Response to Comment on: Chen et al. Utilizing the Second-Meal Effect in Type 2 Diabetes: Practical Use of a Soya-Yogurt Snack. Diabetes Care 2010;33:2552–2554

We thank Rayner et al. (1) for their comments. The second-meal effect is defined as the effect of a meal taken several hours previously and is very different from changes brought about by immediate premeal protein loads. Provision of amino acids immediately before eating can certainly increase the β-cell insulin response, and this is demonstrated in the protocol described by Rayner and colleagues by provision of 55 g whey protein 30 min before a test meal (2). However, this stimulus to insulin secretion is not seen when the snack we describe (13.9 g protein, 7.8 g carbohydrate, 13.9 g fat; 186 kcal) is given 2 h before the test meal. The incremental area under the insulin curve was not increased, but was decreased by approximately 40% when the snack had been given (3,972 ± 413 vs. 6,540 ± 1,533 mU · h/l; P < 0.05). On the other hand, plasma free fatty acid (FFA) levels before breakfast correlated with the postprandial incremental area under the curve for plasma glucose (r = 0.5; P < 0.013). This is consistent with our previous work on the second-meal effect when the test meals were separated by 4 h. We observed a strong relationship (R = 0.69; P < 0.0005) between suppression of plasma FFA and the area under the postprandial glucose curve and similarly between prelunch plasma FFA and rise in muscle glycogen (R = −0.48; P < 0.05) (2,3). Postprandial muscle glycogen storage is profoundly suppressed after a first meal in type 2 diabetes (4). In addition to the effect on glycogen synthesis, suppression of FFA will increase rates of glucose oxidation. It appears clear that the effect of eating several hours before the test meal brings about suppression of lipolysis, improvement in insulin sensitivity and no increase in meal-related insulin secretion. Overall, several mechanisms may operate to bring about effects of variable magnitude, depending on time before the meal.

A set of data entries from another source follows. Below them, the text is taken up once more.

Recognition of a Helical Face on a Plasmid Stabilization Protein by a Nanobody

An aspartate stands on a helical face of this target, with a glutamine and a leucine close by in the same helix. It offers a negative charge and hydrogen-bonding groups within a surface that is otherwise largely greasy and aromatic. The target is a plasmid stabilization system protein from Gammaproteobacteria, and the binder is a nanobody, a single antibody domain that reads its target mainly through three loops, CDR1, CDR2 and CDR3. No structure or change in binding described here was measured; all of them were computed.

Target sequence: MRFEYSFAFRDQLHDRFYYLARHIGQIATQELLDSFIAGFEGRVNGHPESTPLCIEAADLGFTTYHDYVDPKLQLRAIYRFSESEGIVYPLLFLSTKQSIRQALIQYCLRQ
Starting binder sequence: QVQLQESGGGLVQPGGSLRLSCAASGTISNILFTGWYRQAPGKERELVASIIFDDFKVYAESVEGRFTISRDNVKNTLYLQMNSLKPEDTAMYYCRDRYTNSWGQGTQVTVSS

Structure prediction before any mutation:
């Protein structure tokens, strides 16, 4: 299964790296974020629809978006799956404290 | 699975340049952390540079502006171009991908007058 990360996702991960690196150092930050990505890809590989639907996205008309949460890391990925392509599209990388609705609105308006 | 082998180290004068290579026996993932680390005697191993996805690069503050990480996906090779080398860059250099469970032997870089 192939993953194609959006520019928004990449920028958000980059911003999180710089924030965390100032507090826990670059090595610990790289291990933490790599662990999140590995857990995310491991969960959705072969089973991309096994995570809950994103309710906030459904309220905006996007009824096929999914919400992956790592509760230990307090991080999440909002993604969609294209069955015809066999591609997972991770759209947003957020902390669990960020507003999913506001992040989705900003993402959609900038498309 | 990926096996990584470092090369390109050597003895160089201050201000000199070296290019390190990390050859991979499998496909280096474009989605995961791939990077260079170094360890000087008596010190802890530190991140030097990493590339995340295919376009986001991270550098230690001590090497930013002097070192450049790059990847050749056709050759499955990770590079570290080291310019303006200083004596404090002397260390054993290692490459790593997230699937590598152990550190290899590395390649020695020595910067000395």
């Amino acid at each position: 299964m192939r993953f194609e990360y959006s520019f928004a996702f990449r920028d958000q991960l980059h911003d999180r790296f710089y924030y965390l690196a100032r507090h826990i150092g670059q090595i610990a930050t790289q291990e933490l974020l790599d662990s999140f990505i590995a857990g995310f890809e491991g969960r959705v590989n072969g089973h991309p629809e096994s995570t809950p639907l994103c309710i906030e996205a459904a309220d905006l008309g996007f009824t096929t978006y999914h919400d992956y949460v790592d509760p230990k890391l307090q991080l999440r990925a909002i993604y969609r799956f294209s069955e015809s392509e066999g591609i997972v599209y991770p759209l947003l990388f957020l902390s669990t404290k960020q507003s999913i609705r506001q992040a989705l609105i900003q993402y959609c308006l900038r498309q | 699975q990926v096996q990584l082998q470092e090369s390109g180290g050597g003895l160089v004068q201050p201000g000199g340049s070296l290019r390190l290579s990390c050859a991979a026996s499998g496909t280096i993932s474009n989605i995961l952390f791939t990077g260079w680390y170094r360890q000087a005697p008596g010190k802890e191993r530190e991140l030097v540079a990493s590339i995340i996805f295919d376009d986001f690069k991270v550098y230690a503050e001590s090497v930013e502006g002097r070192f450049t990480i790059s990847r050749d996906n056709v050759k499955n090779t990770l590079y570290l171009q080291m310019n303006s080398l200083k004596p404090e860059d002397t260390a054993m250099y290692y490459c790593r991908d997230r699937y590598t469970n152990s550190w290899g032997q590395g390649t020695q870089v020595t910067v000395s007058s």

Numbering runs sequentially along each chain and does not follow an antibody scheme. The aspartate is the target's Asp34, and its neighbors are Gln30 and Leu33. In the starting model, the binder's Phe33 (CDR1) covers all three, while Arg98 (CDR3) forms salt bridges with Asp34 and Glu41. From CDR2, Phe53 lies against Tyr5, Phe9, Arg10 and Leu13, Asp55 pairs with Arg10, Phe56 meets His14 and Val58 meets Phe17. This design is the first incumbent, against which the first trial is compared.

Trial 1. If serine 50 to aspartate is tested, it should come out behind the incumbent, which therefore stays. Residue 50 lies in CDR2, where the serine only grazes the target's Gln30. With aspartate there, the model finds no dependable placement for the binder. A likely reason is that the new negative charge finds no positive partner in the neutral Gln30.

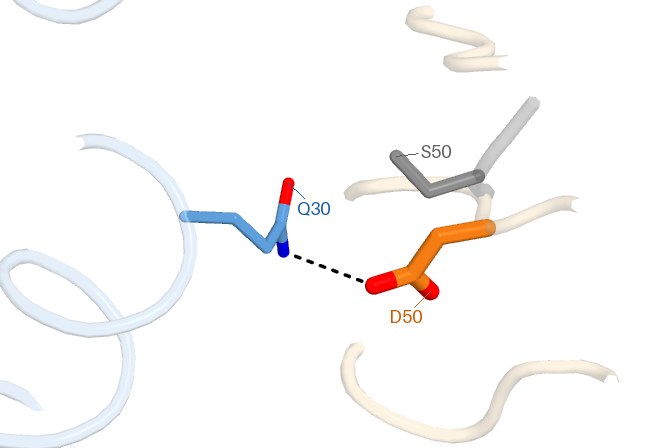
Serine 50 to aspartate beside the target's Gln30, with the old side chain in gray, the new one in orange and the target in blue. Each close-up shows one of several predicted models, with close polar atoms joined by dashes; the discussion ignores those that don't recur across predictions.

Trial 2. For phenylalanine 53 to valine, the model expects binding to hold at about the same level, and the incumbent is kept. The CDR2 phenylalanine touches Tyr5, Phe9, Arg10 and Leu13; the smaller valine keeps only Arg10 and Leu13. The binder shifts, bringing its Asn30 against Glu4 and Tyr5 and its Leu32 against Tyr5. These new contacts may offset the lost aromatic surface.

Change in rate of gastric emptying needs to be considered carefully. Pharmacological doses of glucagon-like peptide 1 analogs will decrease this, whereas physiological changes such as those induced by dipeptidyl peptidase IV inhibitors will not (5). It is unlikely that the second-meal effect relates to any change in gastric emptying or to incretin physiology.

Clarity on the interval between eating that qualifies a separate “second meal” is essential in considering all contributory mechanisms underlying the second-meal effect.